Seagate Technology (NASDAQ: STX) continued its momentum from the last quarter results reporting solid Q2 results amidst weak macros facing the memory market. The data storage provider’s second-quarter results were mainly driven by reduced expenses due to the operational efficiency initiatives taken by the firm.
The company reported adjusted earnings of $1.41 per share, which surpassed $1.28 per share expected by the analysts. Revenue of $2.71 billion came in a tad below $2.72 billion forecasted by the street. Shares of the firm were trading above 3% in the after-market trading hours post the solid Q2 results.
Seagate’s board has declared a quarterly dividend of $0.63 per share.
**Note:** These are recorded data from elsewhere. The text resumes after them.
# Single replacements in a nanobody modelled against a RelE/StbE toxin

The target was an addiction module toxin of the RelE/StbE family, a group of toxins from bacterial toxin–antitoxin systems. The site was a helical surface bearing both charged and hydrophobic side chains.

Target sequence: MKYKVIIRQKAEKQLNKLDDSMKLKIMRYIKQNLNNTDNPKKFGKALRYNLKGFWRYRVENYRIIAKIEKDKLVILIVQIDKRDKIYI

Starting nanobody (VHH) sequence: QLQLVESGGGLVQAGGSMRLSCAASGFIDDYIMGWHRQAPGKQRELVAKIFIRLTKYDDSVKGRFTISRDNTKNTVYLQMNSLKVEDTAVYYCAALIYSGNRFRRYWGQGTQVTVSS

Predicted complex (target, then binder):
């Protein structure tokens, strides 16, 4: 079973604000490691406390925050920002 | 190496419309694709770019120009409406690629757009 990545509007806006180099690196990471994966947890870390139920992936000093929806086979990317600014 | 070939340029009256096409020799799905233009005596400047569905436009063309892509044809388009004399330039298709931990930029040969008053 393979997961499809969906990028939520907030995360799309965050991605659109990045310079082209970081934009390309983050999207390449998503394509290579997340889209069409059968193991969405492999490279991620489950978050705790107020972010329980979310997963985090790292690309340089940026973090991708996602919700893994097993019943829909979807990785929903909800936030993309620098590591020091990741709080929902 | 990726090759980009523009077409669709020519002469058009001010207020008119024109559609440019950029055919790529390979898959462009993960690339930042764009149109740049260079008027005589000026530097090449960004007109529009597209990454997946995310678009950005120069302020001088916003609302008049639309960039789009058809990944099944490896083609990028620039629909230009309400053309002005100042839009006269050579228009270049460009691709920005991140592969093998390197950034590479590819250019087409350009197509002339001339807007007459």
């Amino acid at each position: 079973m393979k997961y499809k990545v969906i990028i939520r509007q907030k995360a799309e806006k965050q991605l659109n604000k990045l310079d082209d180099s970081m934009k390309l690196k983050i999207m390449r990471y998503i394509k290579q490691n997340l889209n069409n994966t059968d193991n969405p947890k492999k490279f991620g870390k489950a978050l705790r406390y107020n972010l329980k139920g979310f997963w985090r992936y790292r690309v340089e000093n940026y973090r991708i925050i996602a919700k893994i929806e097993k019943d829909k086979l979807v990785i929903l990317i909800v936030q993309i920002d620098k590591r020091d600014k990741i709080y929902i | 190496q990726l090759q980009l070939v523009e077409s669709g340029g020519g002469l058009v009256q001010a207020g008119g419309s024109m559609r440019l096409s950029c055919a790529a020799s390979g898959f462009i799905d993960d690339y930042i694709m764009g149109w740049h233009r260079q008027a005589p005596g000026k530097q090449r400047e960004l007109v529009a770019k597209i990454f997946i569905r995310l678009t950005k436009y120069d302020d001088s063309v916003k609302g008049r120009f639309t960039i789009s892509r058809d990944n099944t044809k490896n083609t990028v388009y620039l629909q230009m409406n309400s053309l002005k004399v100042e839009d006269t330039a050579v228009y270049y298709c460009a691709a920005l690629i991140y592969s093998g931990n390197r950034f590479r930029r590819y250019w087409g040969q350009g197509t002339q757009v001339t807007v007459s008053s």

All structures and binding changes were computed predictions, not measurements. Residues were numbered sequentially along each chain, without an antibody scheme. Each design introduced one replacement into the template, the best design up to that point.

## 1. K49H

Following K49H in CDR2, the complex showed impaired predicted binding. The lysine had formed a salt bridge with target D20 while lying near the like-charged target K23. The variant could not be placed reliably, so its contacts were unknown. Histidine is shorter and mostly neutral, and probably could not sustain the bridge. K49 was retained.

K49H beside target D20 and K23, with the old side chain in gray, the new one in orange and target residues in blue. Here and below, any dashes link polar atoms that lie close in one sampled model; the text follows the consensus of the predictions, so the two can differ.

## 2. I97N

The company has set the payable date as April 3 and record date as March 20.
Last year for the same period, the data storage provider reported earnings of $1.48 per share and sales of $2.91 billion. Seagate had earlier guided Q2 revenues to be in the range of $2.7 billion to $2.75 billion and gross margins to be at the low end of its 29% to 33% long-term range.
Last quarter, the company’s sales rose about 14% to $2.99 billion, aided by a 41% growth in Exabyte shipments. The top line surpassed market expectations. Average capacity per drive rose to a two-year high of 2.5 TB.
Seagate’s rival Western Digital (WDC) reported weaker-than-expected Q2 results last month. The company was hurt by volatile NAND flash pricing coupled with weaker demand, rising inventory levels, and ongoing trade wars pulling down the average selling prices. Free cash flow dropped sharply by 96% over last year, which remains a concern for investors.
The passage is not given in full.